(Stored items)
- - - - - - -
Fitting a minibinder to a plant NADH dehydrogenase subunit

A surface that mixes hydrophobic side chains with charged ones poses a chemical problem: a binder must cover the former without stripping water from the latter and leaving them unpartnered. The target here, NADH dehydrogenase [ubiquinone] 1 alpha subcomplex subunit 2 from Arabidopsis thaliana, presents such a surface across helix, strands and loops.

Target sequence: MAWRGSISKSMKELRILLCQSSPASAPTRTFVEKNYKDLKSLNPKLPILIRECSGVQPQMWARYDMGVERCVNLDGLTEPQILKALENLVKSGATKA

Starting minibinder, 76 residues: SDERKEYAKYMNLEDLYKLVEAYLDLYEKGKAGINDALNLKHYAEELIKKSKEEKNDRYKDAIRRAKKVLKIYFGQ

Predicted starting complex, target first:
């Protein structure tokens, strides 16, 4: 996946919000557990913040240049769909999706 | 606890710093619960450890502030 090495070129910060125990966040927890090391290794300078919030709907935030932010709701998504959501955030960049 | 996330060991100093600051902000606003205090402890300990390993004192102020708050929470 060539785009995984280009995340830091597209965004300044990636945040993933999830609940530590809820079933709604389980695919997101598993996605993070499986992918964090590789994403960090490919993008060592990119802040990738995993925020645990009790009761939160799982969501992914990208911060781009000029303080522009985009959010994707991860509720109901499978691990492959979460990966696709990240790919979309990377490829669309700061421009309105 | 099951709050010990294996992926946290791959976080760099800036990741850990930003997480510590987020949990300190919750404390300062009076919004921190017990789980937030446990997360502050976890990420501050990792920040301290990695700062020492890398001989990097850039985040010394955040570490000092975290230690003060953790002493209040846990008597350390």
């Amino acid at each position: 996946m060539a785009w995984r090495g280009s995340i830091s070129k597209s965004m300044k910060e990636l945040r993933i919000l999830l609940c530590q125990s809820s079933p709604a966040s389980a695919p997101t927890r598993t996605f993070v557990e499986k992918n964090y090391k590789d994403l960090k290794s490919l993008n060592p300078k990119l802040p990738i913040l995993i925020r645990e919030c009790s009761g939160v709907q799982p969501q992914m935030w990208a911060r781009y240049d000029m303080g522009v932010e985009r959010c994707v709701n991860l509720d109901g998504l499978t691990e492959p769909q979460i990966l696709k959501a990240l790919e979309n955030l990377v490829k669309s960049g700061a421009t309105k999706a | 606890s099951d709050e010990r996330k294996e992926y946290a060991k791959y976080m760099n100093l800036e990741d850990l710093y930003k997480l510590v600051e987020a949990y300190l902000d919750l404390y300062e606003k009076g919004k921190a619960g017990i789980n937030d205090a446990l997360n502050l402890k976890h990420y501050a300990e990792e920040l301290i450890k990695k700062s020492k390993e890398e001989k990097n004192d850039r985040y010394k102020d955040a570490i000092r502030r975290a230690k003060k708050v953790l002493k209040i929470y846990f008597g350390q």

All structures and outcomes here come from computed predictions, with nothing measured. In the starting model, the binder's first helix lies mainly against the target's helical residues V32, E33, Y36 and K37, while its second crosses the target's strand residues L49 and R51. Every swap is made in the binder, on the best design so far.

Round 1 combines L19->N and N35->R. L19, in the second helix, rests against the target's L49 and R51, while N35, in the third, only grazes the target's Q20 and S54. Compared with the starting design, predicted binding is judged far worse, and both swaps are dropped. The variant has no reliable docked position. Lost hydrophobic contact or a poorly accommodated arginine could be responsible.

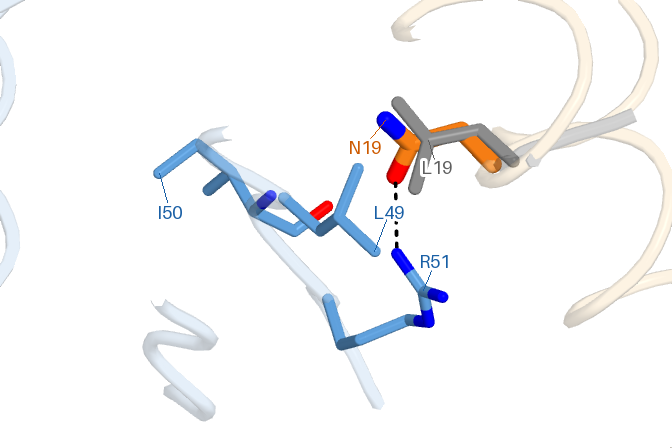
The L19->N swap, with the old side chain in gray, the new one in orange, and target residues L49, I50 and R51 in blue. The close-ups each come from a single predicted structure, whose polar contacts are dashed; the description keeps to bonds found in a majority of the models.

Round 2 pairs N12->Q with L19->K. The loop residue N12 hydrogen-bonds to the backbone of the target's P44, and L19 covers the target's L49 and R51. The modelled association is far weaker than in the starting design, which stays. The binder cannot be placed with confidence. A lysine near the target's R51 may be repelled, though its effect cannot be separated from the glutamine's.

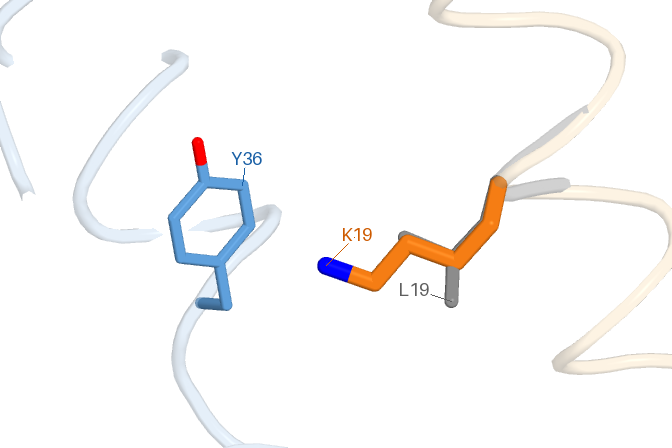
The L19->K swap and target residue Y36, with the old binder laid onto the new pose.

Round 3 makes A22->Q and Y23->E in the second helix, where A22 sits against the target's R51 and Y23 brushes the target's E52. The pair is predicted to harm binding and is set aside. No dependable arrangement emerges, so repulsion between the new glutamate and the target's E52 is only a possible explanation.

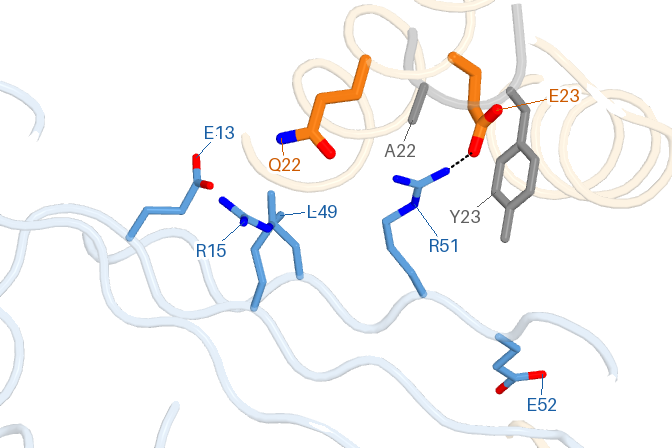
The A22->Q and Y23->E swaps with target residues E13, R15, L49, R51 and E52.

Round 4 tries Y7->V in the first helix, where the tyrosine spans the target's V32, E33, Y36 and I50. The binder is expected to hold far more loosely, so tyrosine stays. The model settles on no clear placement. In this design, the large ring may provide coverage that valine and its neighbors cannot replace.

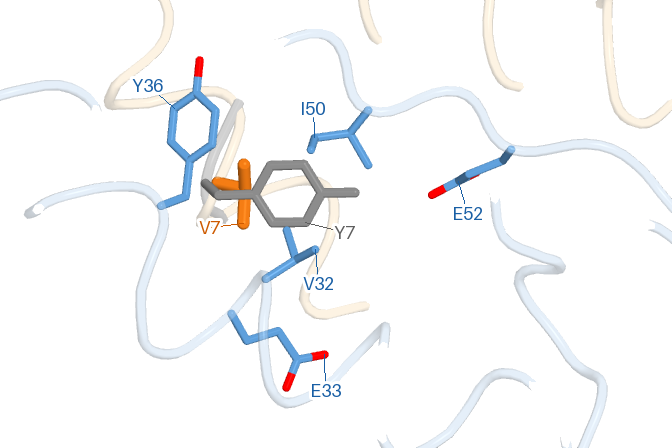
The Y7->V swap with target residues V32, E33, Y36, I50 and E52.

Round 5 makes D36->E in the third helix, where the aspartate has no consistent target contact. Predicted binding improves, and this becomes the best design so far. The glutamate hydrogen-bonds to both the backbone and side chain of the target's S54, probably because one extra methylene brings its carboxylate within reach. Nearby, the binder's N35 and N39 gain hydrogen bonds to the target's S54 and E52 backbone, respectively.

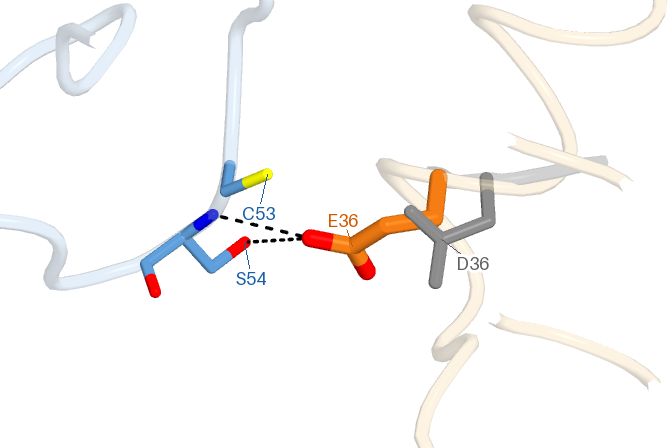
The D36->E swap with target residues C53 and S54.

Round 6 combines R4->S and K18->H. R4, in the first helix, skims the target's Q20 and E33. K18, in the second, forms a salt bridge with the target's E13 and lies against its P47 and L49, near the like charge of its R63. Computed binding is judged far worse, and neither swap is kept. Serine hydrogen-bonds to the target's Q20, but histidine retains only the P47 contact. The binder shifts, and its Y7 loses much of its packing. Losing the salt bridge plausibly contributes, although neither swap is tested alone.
- - - - - - -
*EXERCISE DIRECTIONS*:
Starting at the first line of the records above, please copy each line exactly until you reach the line containing "Predicted starting complex, target". Include that line and stop there.

*RESPONSE TO THE EXERCISE*:
Fitting a minibinder to a plant NADH dehydrogenase subunit

A surface that mixes hydrophobic side chains with charged ones poses a chemical problem: a binder must cover the former without stripping water from the latter and leaving them unpartnered. The target here, NADH dehydrogenase [ubiquinone] 1 alpha subcomplex subunit 2 from Arabidopsis thaliana, presents such a surface across helix, strands and loops.

Target sequence: MAWRGSISKSMKELRILLCQSSPASAPTRTFVEKNYKDLKSLNPKLPILIRECSGVQPQMWARYDMGVERCVNLDGLTEPQILKALENLVKSGATKA

Starting minibinder, 76 residues: SDERKEYAKYMNLEDLYKLVEAYLDLYEKGKAGINDALNLKHYAEELIKKSKEEKNDRYKDAIRRAKKVLKIYFGQ

Predicted starting complex, target first:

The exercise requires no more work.